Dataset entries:

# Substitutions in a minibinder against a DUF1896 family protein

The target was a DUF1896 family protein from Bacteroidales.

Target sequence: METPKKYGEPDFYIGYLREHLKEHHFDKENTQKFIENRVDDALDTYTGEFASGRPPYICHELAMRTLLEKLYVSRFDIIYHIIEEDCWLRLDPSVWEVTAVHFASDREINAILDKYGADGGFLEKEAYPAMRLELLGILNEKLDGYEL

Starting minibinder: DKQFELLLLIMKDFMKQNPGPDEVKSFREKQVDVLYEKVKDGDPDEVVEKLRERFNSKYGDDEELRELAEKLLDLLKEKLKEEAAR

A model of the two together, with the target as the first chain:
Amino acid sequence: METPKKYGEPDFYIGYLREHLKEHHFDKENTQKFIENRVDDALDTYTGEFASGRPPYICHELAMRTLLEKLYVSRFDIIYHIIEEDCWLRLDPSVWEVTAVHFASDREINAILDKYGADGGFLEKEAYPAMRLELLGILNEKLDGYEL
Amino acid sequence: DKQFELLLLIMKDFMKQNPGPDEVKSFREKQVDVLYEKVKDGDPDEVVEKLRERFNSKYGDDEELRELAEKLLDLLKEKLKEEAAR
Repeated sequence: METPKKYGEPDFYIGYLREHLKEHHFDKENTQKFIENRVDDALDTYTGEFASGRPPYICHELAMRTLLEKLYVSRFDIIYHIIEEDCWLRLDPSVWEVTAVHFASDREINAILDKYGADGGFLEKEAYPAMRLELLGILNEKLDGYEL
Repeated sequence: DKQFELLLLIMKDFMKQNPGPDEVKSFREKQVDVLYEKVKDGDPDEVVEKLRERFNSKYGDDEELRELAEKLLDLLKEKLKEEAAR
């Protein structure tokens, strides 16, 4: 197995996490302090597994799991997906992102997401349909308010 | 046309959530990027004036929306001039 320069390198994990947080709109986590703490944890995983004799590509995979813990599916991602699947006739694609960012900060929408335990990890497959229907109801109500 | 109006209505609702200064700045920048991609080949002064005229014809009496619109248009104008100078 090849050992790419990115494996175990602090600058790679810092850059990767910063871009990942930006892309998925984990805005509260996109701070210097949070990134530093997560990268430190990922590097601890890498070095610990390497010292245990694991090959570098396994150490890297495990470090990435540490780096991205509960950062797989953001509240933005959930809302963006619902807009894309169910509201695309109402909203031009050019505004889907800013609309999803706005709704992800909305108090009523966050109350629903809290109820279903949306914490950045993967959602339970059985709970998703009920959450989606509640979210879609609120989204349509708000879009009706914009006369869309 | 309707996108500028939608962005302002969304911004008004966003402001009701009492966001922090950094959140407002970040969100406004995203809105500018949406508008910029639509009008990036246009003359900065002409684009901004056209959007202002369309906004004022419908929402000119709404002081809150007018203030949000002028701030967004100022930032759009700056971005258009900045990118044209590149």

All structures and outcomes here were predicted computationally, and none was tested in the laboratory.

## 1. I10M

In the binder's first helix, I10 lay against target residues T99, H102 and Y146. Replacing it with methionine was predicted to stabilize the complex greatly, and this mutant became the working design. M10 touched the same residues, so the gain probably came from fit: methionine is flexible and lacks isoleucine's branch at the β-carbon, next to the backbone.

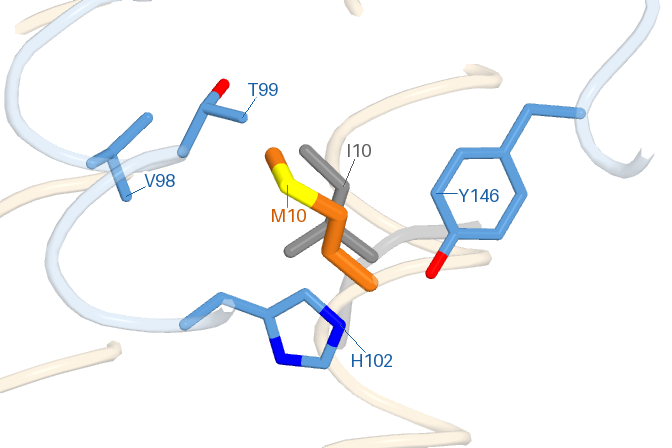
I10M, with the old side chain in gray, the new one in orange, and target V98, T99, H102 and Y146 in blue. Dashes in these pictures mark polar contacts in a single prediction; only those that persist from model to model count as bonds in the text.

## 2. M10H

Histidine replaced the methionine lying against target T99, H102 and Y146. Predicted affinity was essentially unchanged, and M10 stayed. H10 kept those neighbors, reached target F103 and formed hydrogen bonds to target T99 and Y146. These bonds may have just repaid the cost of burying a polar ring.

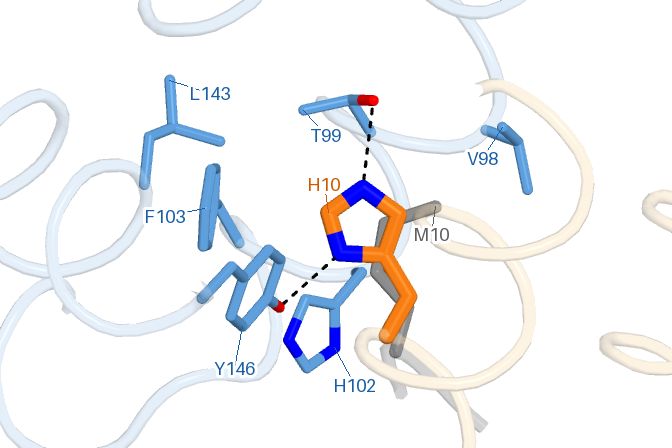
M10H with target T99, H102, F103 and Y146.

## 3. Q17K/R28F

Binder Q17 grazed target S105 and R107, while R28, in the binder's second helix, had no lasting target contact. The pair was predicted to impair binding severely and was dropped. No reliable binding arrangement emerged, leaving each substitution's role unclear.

▸ **WORK INSTRUCTION**: None of the pictures should be copied, but every record above must be restated in full.

▸ **SOLUTION FOR THIS TASK**:
# Substitutions in a minibinder against a DUF1896 family protein

The target was a DUF1896 family protein from Bacteroidales.

Target sequence: METPKKYGEPDFYIGYLREHLKEHHFDKENTQKFIENRVDDALDTYTGEFASGRPPYICHELAMRTLLEKLYVSRFDIIYHIIEEDCWLRLDPSVWEVTAVHFASDREINAILDKYGADGGFLEKEAYPAMRLELLGILNEKLDGYEL

Starting minibinder: DKQFELLLLIMKDFMKQNPGPDEVKSFREKQVDVLYEKVKDGDPDEVVEKLRERFNSKYGDDEELRELAEKLLDLLKEKLKEEAAR

A model of the two together, with the target as the first chain:
Amino acid sequence: METPKKYGEPDFYIGYLREHLKEHHFDKENTQKFIENRVDDALDTYTGEFASGRPPYICHELAMRTLLEKLYVSRFDIIYHIIEEDCWLRLDPSVWEVTAVHFASDREINAILDKYGADGGFLEKEAYPAMRLELLGILNEKLDGYEL
Amino acid sequence: DKQFELLLLIMKDFMKQNPGPDEVKSFREKQVDVLYEKVKDGDPDEVVEKLRERFNSKYGDDEELRELAEKLLDLLKEKLKEEAAR
Repeated sequence: METPKKYGEPDFYIGYLREHLKEHHFDKENTQKFIENRVDDALDTYTGEFASGRPPYICHELAMRTLLEKLYVSRFDIIYHIIEEDCWLRLDPSVWEVTAVHFASDREINAILDKYGADGGFLEKEAYPAMRLELLGILNEKLDGYEL
Repeated sequence: DKQFELLLLIMKDFMKQNPGPDEVKSFREKQVDVLYEKVKDGDPDEVVEKLRERFNSKYGDDEELRELAEKLLDLLKEKLKEEAAR
């Protein structure tokens, strides 16, 4: 197995996490302090597994799991997906992102997401349909308010 | 046309959530990027004036929306001039 320069390198994990947080709109986590703490944890995983004799590509995979813990599916991602699947006739694609960012900060929408335990990890497959229907109801109500 | 109006209505609702200064700045920048991609080949002064005229014809009496619109248009104008100078 090849050992790419990115494996175990602090600058790679810092850059990767910063871009990942930006892309998925984990805005509260996109701070210097949070990134530093997560990268430190990922590097601890890498070095610990390497010292245990694991090959570098396994150490890297495990470090990435540490780096991205509960950062797989953001509240933005959930809302963006619902807009894309169910509201695309109402909203031009050019505004889907800013609309999803706005709704992800909305108090009523966050109350629903809290109820279903949306914490950045993967959602339970059985709970998703009920959450989606509640979210879609609120989204349509708000879009009706914009006369869309 | 309707996108500028939608962005302002969304911004008004966003402001009701009492966001922090950094959140407002970040969100406004995203809105500018949406508008910029639509009008990036246009003359900065002409684009901004056209959007202002369309906004004022419908929402000119709404002081809150007018203030949000002028701030967004100022930032759009700056971005258009900045990118044209590149």

All structures and outcomes here were predicted computationally, and none was tested in the laboratory.

## 1. I10M

In the binder's first helix, I10 lay against target residues T99, H102 and Y146. Replacing it with methionine was predicted to stabilize the complex greatly, and this mutant became the working design. M10 touched the same residues, so the gain probably came from fit: methionine is flexible and lacks isoleucine's branch at the β-carbon, next to the backbone.

I10M, with the old side chain in gray, the new one in orange, and target V98, T99, H102 and Y146 in blue. Dashes in these pictures mark polar contacts in a single prediction; only those that persist from model to model count as bonds in the text.

## 2. M10H

Histidine replaced the methionine lying against target T99, H102 and Y146. Predicted affinity was essentially unchanged, and M10 stayed. H10 kept those neighbors, reached target F103 and formed hydrogen bonds to target T99 and Y146. These bonds may have just repaid the cost of burying a polar ring.

M10H with target T99, H102, F103 and Y146.

## 3. Q17K/R28F

Binder Q17 grazed target S105 and R107, while R28, in the binder's second helix, had no lasting target contact. The pair was predicted to impair binding severely and was dropped. No reliable binding arrangement emerged, leaving each substitution's role unclear.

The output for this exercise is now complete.